A GREEN campaigner believes figures linking 276 deaths in Oxfordshire to air pollution are further proof that is what caused her city councillor husband’s fatal lung cancer.

Deborah Glass Woodin, 52, of Marlborough Road, South Oxford, spoke out after new Government figures linked the deaths in 2010 to pollutants.

Her husband Mike Woodin, the city’s first Green Party councillor, died in July 2004 despite never smoking, and leading a healthy life that included eating only organic food and cycling around the city.

Mrs Glass Woodin said: “There is nothing to prove he died from air pollution but intuitively, I think it may have been. If you are breathing in small particles every day it seems quite obvious.

“Why would we die of cancer from smoking cigarettes but not cars and buses, when it’s the same particles?”

Mr Woodin, who lived in Oxford for 15 years, was diagnosed with a rare form of cancer.

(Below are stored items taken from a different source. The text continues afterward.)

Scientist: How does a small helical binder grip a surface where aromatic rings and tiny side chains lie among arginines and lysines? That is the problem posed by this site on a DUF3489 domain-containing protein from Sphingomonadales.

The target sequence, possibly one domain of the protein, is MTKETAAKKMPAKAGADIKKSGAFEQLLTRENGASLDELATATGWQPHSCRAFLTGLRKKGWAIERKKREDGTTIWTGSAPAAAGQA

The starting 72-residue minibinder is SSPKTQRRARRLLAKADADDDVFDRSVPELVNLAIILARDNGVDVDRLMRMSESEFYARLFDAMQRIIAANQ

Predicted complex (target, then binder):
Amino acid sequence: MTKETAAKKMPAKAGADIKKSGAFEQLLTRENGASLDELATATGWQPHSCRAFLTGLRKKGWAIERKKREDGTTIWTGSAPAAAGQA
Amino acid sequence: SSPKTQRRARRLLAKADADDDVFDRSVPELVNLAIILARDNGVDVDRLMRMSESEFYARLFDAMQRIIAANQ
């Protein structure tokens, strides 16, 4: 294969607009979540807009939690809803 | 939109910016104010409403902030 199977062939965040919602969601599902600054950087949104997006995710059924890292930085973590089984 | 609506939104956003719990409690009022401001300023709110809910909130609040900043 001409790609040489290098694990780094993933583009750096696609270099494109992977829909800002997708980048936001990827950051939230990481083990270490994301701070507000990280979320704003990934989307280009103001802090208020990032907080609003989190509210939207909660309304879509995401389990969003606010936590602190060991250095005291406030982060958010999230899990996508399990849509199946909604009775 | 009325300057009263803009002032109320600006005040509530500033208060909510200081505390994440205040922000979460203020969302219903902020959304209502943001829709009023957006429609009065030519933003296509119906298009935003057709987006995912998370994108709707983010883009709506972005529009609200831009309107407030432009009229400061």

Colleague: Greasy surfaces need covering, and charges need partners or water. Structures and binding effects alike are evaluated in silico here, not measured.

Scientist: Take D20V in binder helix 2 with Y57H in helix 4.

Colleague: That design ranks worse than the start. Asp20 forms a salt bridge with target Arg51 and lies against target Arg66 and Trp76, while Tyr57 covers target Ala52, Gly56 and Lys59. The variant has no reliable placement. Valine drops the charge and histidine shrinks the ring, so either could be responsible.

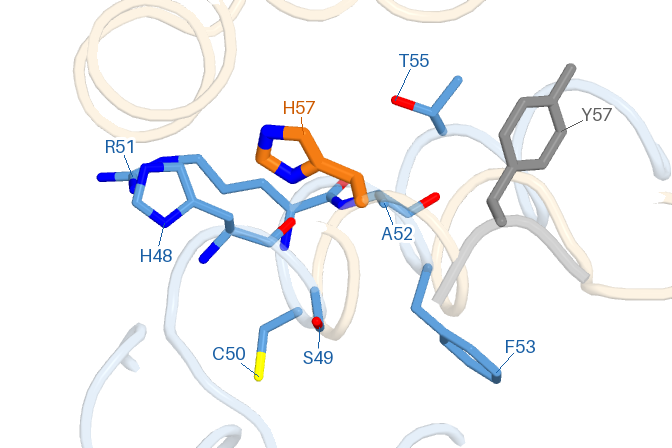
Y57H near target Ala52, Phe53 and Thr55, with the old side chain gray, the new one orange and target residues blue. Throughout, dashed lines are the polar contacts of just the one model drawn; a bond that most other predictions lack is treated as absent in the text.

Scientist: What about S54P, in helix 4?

Mrs Glass Woodin, who became asthmatic within six months of moving to the city in 1992, said: “A consultant said he didn’t expect to see that type of cancer more than every four years and a GP would one see once in their lifetime.

“But within six months a friend of ours who also lived in North Oxford, where we were at the time, and also cycled to work, died from a similar type of cancer.

“It just seemed like such a coincidence. Everyone knows someone with breathing difficulties in Oxford. When Mike was first diagnosed, his consultant asked if he had ever smoked, been exposed to asbestos or down a mine.

“They should have asked how many years of his life he was living and working in Oxford city centre.”

Mrs Glass Woodin, who was also a Green councillor until 2009, said she was “not surprised” at the figures from Public Health England, which showed that 5.6 per cent of Oxfordshire deaths could be linked to air pollution.

Oxfordshire County Council and Oxford City Council have worked together in tackling air pollution by introducing a low emission zone in January. It requires buses to comply with European standards for levels of nitrogen.

But Mrs Glass Woodin said: “It’s one thing to measure how much pollution there is and another to do something about it.

“I cycle through the city centre and I know how challenging it is.”